**WHAT IS REQUIRED:** The lines in the listing below are to be given again exactly, starting at the line holding "Model: A predicted" and ending at the line holding "User: Characterise the predicted outcome of L44→F, F63→M". Do not include pictures.
*** RECORDS TO PROCESS ***
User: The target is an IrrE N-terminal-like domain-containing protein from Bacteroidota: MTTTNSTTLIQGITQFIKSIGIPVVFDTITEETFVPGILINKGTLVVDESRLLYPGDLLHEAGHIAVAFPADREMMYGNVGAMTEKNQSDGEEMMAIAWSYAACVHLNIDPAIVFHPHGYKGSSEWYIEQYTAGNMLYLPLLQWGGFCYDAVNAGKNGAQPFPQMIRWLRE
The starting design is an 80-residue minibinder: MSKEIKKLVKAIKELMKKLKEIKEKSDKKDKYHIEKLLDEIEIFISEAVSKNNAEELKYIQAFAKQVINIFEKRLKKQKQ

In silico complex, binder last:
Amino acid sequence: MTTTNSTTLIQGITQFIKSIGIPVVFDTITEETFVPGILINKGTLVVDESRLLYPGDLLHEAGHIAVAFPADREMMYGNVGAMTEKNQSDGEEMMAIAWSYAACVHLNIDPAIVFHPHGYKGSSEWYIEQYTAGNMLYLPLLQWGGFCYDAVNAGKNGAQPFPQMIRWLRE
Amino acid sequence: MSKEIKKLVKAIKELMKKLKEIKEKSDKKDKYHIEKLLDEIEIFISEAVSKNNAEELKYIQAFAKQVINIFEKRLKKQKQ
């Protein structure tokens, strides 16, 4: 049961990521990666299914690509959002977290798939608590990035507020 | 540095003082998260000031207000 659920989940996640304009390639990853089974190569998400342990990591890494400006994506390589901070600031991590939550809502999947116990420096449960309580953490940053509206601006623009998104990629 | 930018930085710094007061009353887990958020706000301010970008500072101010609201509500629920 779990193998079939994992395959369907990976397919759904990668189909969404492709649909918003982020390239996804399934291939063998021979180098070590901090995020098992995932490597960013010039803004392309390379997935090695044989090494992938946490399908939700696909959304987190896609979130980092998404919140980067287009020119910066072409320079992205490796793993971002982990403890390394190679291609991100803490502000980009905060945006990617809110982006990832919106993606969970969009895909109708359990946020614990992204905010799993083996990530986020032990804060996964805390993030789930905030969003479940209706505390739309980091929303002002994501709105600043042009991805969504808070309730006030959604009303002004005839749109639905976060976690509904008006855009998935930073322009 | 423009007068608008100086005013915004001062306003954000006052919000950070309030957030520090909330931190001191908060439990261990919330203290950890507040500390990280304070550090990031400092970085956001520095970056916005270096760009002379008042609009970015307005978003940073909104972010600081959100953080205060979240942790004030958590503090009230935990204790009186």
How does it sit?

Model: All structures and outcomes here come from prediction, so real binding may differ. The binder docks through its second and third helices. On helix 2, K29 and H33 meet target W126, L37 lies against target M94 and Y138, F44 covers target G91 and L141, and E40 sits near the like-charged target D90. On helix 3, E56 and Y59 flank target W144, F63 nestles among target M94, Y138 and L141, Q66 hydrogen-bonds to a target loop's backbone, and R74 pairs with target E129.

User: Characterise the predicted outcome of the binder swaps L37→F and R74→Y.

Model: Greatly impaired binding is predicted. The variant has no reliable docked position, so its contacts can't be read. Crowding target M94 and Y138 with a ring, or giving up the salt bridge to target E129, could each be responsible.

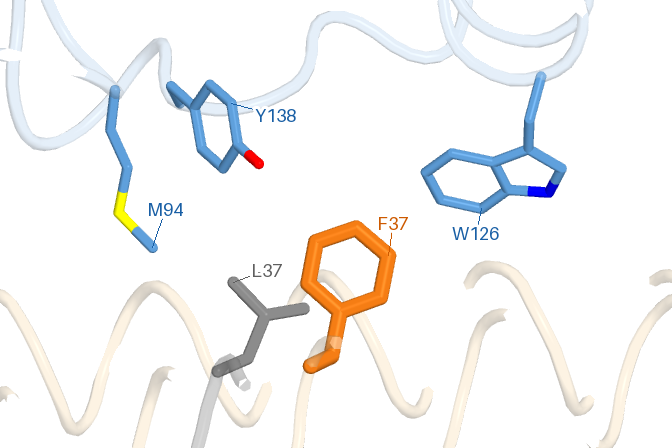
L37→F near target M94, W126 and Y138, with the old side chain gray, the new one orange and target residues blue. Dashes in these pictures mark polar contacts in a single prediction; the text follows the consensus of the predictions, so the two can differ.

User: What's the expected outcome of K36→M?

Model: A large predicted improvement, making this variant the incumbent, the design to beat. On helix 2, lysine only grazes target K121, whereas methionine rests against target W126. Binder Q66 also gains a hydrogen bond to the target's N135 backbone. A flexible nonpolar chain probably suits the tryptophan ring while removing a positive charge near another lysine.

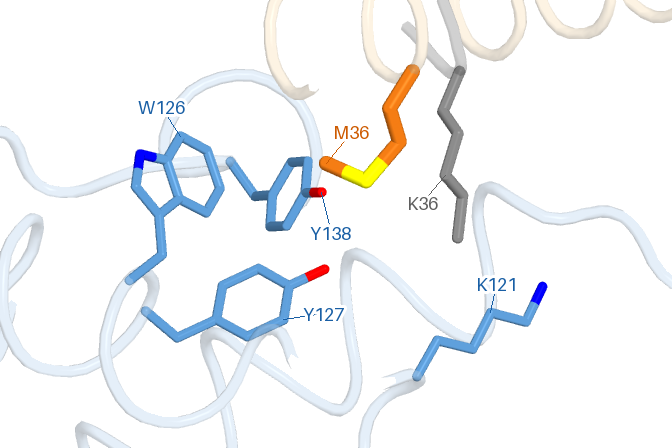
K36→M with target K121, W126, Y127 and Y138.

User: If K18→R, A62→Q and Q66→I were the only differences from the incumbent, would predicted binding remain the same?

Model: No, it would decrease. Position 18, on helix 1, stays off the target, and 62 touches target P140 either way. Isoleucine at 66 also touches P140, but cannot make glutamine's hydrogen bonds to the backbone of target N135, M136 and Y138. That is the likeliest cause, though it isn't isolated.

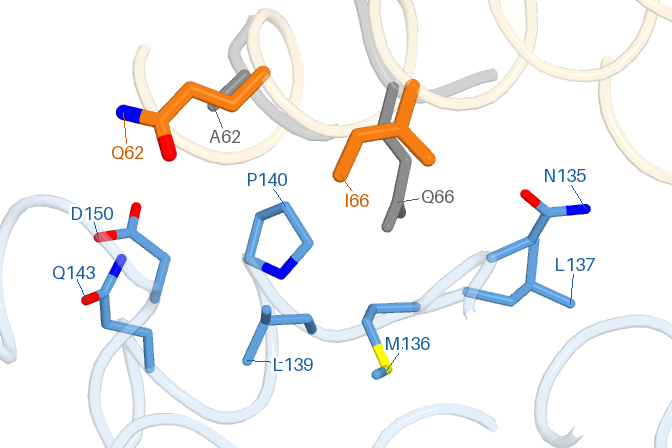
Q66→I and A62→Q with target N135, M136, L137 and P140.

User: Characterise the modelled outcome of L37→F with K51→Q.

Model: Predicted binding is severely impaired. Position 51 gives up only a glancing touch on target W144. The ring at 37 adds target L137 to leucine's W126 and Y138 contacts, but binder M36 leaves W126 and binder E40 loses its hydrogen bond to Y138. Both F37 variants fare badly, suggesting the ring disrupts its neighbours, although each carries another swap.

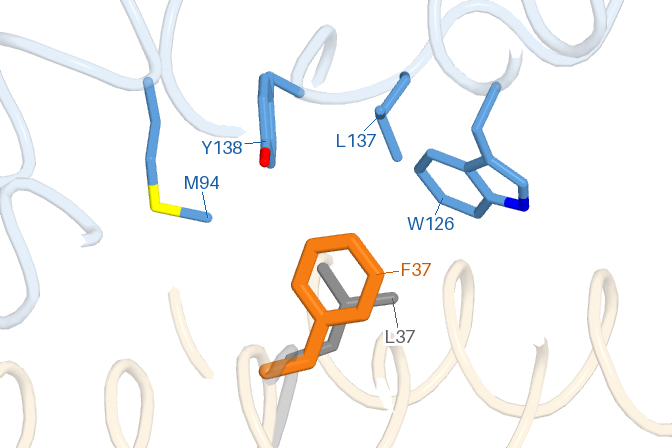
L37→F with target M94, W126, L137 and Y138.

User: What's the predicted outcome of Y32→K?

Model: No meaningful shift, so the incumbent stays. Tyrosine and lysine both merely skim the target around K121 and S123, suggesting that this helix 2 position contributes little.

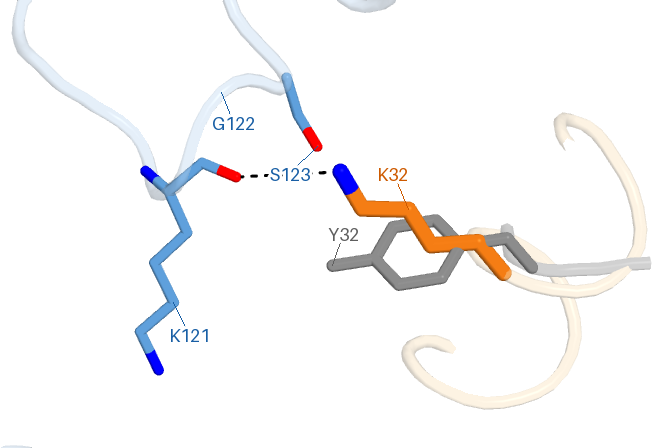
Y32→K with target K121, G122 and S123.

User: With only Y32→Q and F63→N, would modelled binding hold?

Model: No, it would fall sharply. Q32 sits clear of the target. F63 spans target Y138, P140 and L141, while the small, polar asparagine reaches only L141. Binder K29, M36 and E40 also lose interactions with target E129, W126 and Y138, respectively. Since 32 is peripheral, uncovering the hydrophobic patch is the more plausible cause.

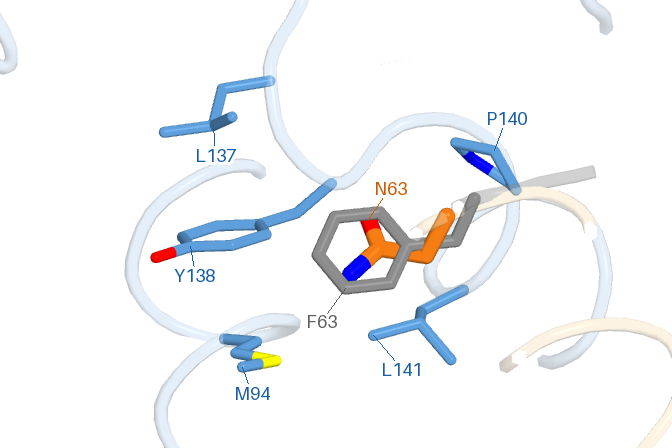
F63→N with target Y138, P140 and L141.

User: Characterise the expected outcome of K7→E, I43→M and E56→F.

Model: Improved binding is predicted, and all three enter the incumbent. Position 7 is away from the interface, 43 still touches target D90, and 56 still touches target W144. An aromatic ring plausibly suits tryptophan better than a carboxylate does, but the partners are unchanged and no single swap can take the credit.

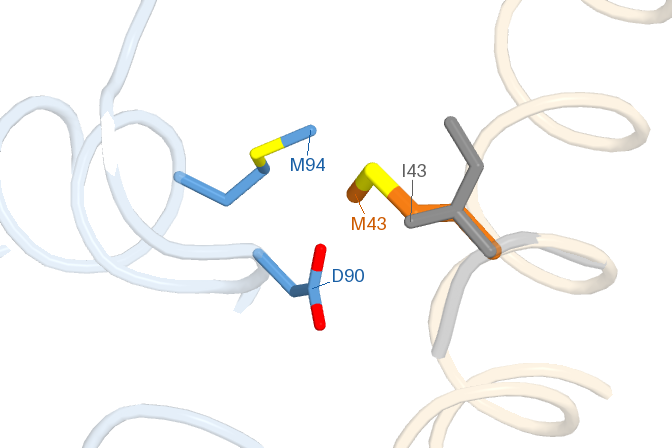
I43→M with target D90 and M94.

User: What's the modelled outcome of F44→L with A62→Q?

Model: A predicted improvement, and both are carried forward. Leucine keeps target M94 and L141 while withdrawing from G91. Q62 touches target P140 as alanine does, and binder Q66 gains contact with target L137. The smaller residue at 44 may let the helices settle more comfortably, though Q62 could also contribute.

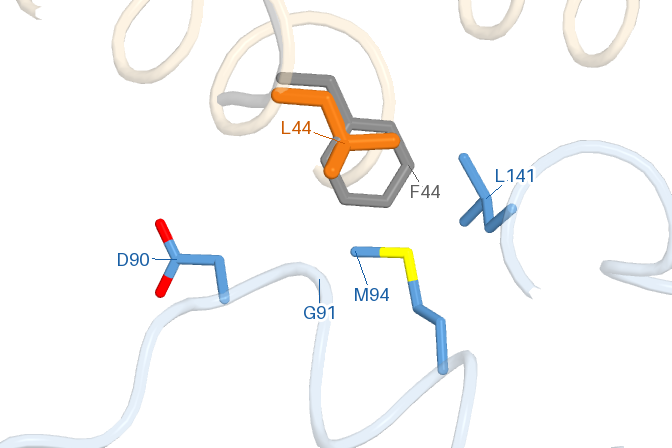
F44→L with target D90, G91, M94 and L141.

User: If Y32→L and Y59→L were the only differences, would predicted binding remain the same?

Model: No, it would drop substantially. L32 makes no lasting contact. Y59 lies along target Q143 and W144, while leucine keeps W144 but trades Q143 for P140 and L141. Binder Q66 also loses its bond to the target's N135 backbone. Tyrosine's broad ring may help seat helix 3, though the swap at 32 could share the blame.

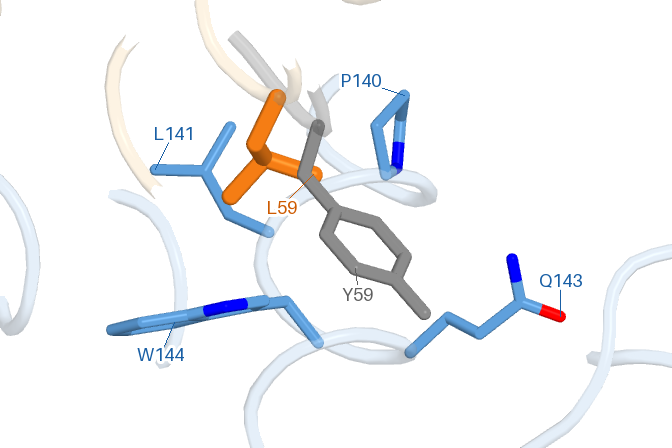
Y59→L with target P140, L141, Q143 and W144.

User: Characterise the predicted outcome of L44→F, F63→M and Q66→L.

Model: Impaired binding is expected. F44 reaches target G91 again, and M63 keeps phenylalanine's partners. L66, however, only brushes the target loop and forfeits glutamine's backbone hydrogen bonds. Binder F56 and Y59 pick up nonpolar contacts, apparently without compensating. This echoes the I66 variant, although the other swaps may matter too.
***
*** RECORDS TO PROCESS ***
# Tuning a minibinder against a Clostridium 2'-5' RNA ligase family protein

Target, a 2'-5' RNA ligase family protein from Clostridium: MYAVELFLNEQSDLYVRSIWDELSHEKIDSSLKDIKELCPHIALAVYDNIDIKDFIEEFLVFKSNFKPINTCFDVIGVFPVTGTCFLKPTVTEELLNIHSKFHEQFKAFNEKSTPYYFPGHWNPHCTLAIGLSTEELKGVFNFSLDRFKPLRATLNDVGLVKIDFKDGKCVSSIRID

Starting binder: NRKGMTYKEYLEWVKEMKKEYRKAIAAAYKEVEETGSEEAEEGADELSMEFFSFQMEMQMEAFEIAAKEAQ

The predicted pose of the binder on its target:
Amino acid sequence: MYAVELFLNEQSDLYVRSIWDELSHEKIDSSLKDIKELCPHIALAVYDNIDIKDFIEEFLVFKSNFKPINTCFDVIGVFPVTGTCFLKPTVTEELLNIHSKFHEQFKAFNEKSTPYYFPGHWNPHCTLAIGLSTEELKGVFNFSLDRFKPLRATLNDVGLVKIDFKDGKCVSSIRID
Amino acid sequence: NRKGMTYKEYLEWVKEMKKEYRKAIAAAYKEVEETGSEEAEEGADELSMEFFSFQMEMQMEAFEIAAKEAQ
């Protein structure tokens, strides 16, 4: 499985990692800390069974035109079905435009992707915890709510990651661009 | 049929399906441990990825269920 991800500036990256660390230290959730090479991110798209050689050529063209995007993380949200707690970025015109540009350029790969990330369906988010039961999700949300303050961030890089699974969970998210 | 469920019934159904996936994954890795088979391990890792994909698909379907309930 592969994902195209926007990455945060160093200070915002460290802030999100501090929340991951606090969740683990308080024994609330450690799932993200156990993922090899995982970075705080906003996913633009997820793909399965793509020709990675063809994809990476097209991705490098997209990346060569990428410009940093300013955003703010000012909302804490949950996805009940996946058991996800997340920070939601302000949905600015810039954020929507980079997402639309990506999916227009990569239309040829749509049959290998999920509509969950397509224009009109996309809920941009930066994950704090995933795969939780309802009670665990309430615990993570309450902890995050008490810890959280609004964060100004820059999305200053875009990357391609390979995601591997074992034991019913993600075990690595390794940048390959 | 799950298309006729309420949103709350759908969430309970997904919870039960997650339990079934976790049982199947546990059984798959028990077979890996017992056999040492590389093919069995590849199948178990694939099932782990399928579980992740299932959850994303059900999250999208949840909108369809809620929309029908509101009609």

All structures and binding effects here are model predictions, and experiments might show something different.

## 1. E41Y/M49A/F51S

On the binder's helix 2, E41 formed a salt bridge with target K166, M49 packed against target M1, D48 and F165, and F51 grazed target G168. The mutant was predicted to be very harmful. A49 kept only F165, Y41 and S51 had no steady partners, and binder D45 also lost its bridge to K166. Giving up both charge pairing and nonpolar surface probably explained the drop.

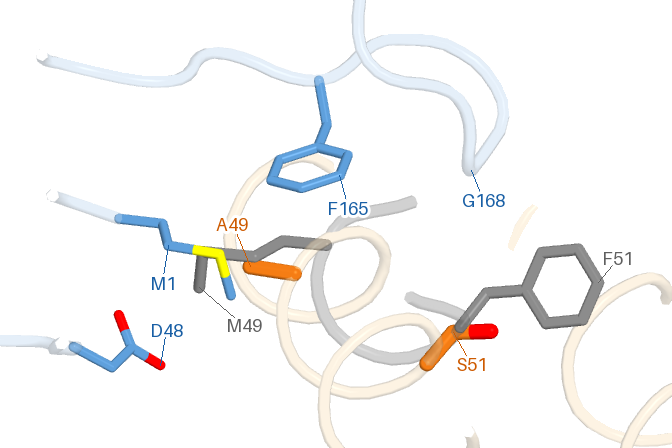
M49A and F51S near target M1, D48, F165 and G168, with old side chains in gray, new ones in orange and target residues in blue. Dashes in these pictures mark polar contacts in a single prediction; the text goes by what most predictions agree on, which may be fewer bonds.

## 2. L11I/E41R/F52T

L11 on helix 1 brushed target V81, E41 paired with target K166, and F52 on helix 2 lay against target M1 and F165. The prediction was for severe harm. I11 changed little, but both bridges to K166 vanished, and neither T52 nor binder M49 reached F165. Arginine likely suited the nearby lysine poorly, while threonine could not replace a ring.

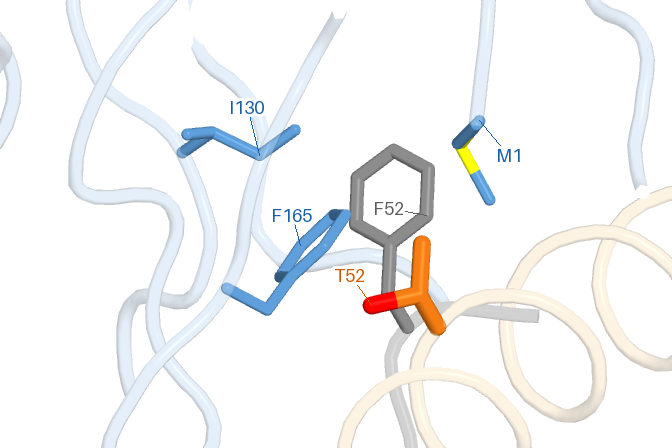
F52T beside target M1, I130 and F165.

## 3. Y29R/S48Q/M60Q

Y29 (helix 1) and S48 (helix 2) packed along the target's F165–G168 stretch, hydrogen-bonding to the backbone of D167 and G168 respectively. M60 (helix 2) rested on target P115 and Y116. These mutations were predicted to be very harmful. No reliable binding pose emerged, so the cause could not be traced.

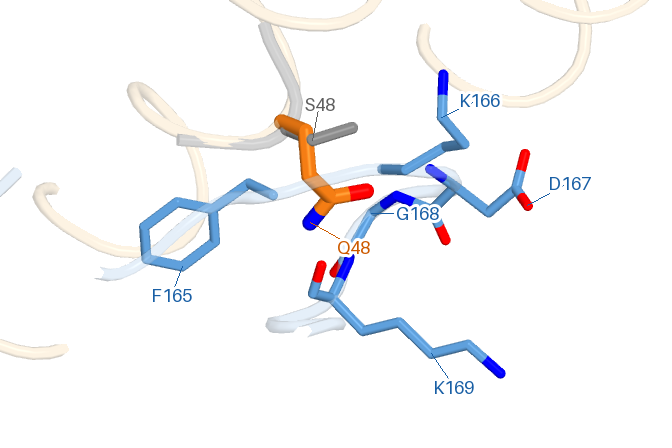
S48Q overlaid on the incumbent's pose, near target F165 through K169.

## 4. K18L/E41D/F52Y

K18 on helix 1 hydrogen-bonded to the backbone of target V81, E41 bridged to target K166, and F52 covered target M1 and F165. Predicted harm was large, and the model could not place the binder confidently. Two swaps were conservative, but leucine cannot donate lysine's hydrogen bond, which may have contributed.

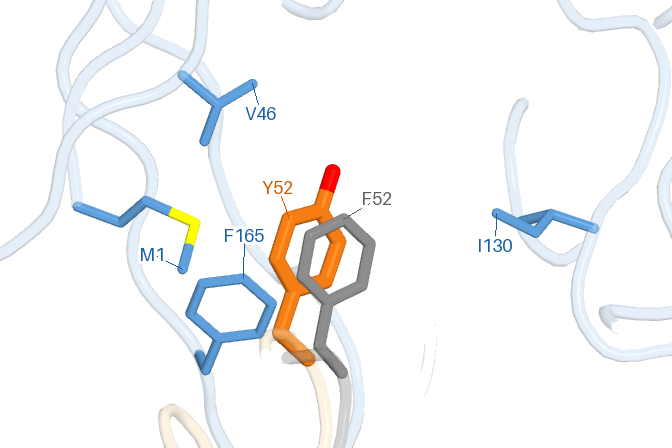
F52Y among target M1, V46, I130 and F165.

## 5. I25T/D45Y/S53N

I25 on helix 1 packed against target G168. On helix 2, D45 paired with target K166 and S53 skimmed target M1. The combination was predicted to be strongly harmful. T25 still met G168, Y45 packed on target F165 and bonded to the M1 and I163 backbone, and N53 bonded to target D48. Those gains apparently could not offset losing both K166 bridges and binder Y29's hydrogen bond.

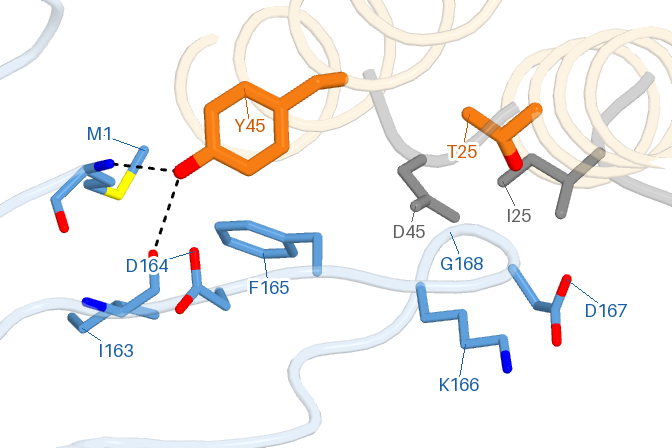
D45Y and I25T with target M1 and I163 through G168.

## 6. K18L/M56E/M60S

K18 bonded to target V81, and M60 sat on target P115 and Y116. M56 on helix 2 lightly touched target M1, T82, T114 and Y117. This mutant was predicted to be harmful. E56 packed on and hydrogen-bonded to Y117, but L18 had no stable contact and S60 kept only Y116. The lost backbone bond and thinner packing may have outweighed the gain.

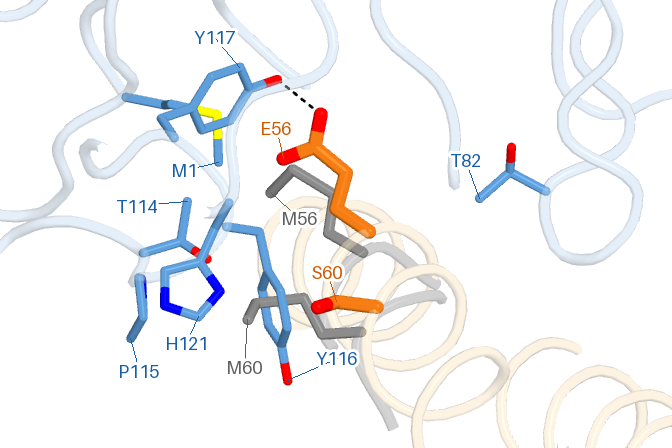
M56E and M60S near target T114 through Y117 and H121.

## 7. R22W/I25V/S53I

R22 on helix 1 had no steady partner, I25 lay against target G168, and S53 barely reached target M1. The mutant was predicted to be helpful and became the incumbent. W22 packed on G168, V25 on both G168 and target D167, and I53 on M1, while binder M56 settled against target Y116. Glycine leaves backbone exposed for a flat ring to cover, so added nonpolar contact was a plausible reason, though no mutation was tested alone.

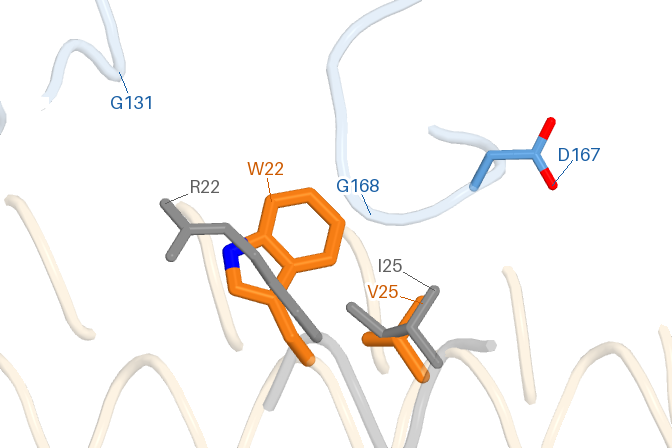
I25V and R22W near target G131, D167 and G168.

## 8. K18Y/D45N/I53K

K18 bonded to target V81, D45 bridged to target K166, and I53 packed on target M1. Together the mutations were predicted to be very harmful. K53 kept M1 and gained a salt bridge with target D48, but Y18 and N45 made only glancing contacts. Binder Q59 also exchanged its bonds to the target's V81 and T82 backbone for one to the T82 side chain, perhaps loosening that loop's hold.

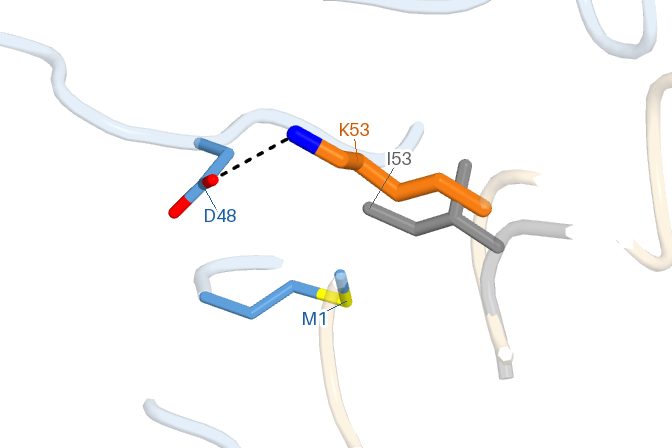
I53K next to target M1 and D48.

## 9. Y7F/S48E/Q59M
***
**RESULT OF THIS TASK:**
Model: A predicted improvement, and both are carried forward. Leucine keeps target M94 and L141 while withdrawing from G91. Q62 touches target P140 as alanine does, and binder Q66 gains contact with target L137. The smaller residue at 44 may let the helices settle more comfortably, though Q62 could also contribute.

F44→L with target D90, G91, M94 and L141.

User: If Y32→L and Y59→L were the only differences, would predicted binding remain the same?

Model: No, it would drop substantially. L32 makes no lasting contact. Y59 lies along target Q143 and W144, while leucine keeps W144 but trades Q143 for P140 and L141. Binder Q66 also loses its bond to the target's N135 backbone. Tyrosine's broad ring may help seat helix 3, though the swap at 32 could share the blame.

Y59→L with target P140, L141, Q143 and W144.

User: Characterise the predicted outcome of L44→F, F63→M and Q66→L.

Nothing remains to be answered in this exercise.